Geometric Period, ca. 750 B.C.

 

Things began to change in the 8th century B.C.  Economic conditions improved, and the population began to increase.  The Greeks began to trade again, and the written record was reestablished.  For instance, in the year 776 B.C., we know who won the games at Olympia that year. 

Greece was not, however, a unified culture.  It was comprised of different city-states — Delphi, Marathon, Athens, Sparta, Corinth.  Athens emerged as the cultural center of Greece.  Also in the early 700's B.C., the Greeks began to colonize other areas — Italy, Sicily, Spain, and North Africa.

At this time, a new social structure was adopted — democracy.  It was not the form of government that we know today because it allowed slavery and secluded women.  Still, an ideal emerged which has been profoundly important in the evolution of Western Civilization.

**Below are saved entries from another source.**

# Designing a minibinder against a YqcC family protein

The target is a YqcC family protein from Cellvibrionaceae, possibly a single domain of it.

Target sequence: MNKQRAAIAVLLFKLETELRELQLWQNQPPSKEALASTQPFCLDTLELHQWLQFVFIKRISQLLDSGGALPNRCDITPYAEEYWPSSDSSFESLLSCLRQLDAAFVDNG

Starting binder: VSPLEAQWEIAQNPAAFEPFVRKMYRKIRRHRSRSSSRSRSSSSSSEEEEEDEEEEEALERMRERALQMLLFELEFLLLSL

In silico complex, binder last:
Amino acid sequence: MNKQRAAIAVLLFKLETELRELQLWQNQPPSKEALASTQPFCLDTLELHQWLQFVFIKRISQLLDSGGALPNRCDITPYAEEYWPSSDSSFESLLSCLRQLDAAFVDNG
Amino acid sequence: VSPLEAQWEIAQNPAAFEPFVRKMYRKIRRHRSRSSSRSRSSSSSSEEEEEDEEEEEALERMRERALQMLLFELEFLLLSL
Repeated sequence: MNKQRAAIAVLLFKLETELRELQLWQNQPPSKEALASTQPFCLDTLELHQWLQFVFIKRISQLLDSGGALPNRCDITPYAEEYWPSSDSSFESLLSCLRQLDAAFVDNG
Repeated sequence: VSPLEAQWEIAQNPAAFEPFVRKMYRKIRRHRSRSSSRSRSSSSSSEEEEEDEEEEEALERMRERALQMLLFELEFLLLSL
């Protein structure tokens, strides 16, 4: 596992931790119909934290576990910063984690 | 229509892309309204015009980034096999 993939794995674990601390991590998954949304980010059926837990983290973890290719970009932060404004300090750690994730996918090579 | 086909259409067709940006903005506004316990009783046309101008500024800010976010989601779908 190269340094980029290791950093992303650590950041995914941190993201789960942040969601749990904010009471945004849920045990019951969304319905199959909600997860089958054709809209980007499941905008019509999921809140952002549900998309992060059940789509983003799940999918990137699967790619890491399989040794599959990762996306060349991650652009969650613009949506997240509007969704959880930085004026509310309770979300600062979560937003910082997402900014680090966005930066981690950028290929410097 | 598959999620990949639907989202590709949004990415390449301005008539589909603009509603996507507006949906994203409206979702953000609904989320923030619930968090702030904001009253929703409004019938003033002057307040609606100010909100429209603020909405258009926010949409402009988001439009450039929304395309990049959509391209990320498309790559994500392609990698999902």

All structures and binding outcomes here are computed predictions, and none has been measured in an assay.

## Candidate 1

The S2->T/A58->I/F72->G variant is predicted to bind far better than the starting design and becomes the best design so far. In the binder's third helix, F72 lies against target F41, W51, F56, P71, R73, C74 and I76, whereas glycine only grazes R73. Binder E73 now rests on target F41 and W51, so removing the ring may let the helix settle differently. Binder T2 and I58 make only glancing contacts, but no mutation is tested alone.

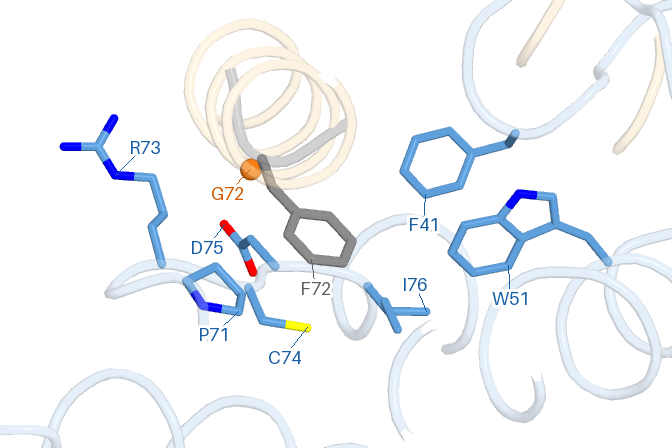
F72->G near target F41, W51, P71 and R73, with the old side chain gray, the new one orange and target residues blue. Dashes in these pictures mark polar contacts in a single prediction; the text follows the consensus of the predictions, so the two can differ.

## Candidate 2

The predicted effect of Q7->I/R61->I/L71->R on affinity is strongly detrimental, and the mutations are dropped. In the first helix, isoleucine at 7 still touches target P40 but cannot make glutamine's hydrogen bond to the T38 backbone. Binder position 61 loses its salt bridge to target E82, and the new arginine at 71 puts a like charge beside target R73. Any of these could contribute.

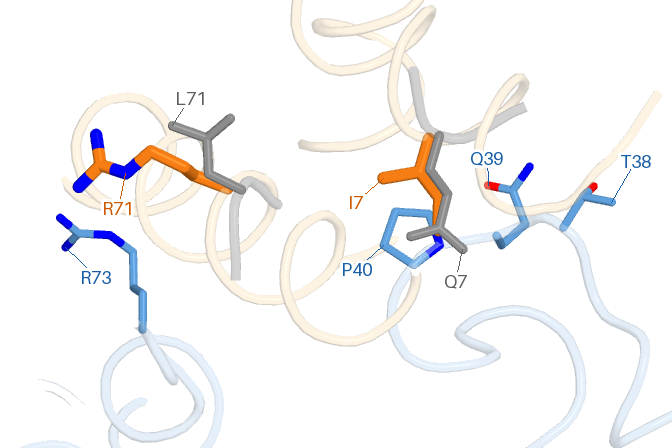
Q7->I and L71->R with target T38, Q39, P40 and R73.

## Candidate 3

The Greeks borrow their alphabet from the Phoenicians.  Through the Greeks, written language was reinvented to write poetry (rather than just for record keeping).

As we discussed in the context of the Mycenaeans, Homer lived in the 8th century B.C.; The Iliad was written in 750 B.C. and The Odyssey in 725 B.C.  This is yet another example the emergence of a new Greek culture.  The tradition of Homer’s poetry goes back to the era of the Mycenaean War against Troy.  However, it is Homer, “the blind poet who can see everything,” who conceives of the idea of the epic poem in written form.

Both the Iliad and Odyssey are set in the Bronze Age during the Trojan Wars.  That is, they record events that had happened 500 years earlier.  Homer’s work was used for education and to create a representation of the ideal world.  It also helped to create the idea of a united culture — individual Greek city-states with a common history.

 Geometric Krater from Dipylon Cemetary, Athens, Greece, ca 740 B.C. 

This piece came from a cemetery in the western part of Athens known as the Dipylon Cemetery.  At that site were many large vessels made from fired clay and used as grave markers.

This was a sophisticated product, and it was not cheap.  It was a major work produced in Athens.  The rich had these made to mark their graves. This example is a little over 3 feet tall.  These were not utilitarian pieces;  the lower part was buried in the earth and was open.  This may have been been designed to allow rain water to pass through — or to receive ceremonial libations (pouring wine or oil on the ground as sacrifice to the gods).

These piece were made in sections on a potter's wheel; the sections were slipped together and then fired in one piece.  This particular form is a “krater” — which was used for mixing water and wine (forms of Greek pottery will be discussed a little later).

Note that the entire vase is covered with decoration.  Prominent at the top (along the neck) is the Greek Key motif or “meander.” Other geometric motifs appear in bands which circle the body and the foot of the krater.  Because of his ornamentation, this period of Greek history is called the Geometric Period.

The body of the krater is decorated with two registers of figural decoration.  The paneled area between the handles is the important scene — the Prosthesis or  the laying out of the dead. The patterned decoration above the deceased could be death shroud.   In this case, we know that the deceased is male because the penis is rendered.  On either side, are mourning women, and we know that they are women because of the nipples which appear under their arms.  Their gesture indicates that they are tearing their hair in grief.  Their bodies are frontal; their heads are in profile.  The figures are flat; their torsos are  triangular.  Basically, this is a very abstract rendering of the human figure.  Likewise, there is no sense of space. These figures do not follow each other round and round and they are not all exactly the same.  They face each other and communicate.  This is an important facet of Western Art. 

The second register is a battle scene — chariot, horses, warriors with their shields.  This indicates the heroism of the deceased.  Note how the artist conceived the horses.  The intent was to show three horses pulling the chariot.  It is s an odd composite creature, but still rational —  note the three heads with two front legs and two hind legs per head.  It is meant to suggest overlapping, but appears very flat. 

Also note the clarity of parts, the rationality of the organization, and (like Homer) the scant relationship to the natural world.

Hero and Centaur, 4 ˝ inches high 

During the Geometric period, we do find a lot of small, solid-cast bronzes.  This is an early version of a centaur (that is, a man with an attached hind quarters of a horse).  Although we have seen composite creatures before (like the Egyptian sphinx or the Sumerian man-headed lions), this particular creature was invented by the Greeks.   The centaur stands in front of another man — they appear to be struggling.  This bronze was found at the Temple of Zeus at Olympia, and so it was assumed to represent Zeus, but it may be Herakles. 

In the mythology of Herakles, the centaur Nessos carried Herakles’ bride across a river, then tries to rape her.  Nessos then told Herakles’s wife that she should take her garment and wash it in the centaur’s blood.  According to Nessos, she could then use the robe to make Herakles fall in love with her again should he ever be unfaithful.  But, in fact, this robe was poisoned by the blood, and the robe actually kills Herakles.  Herakles, however, comes back as an immortal god.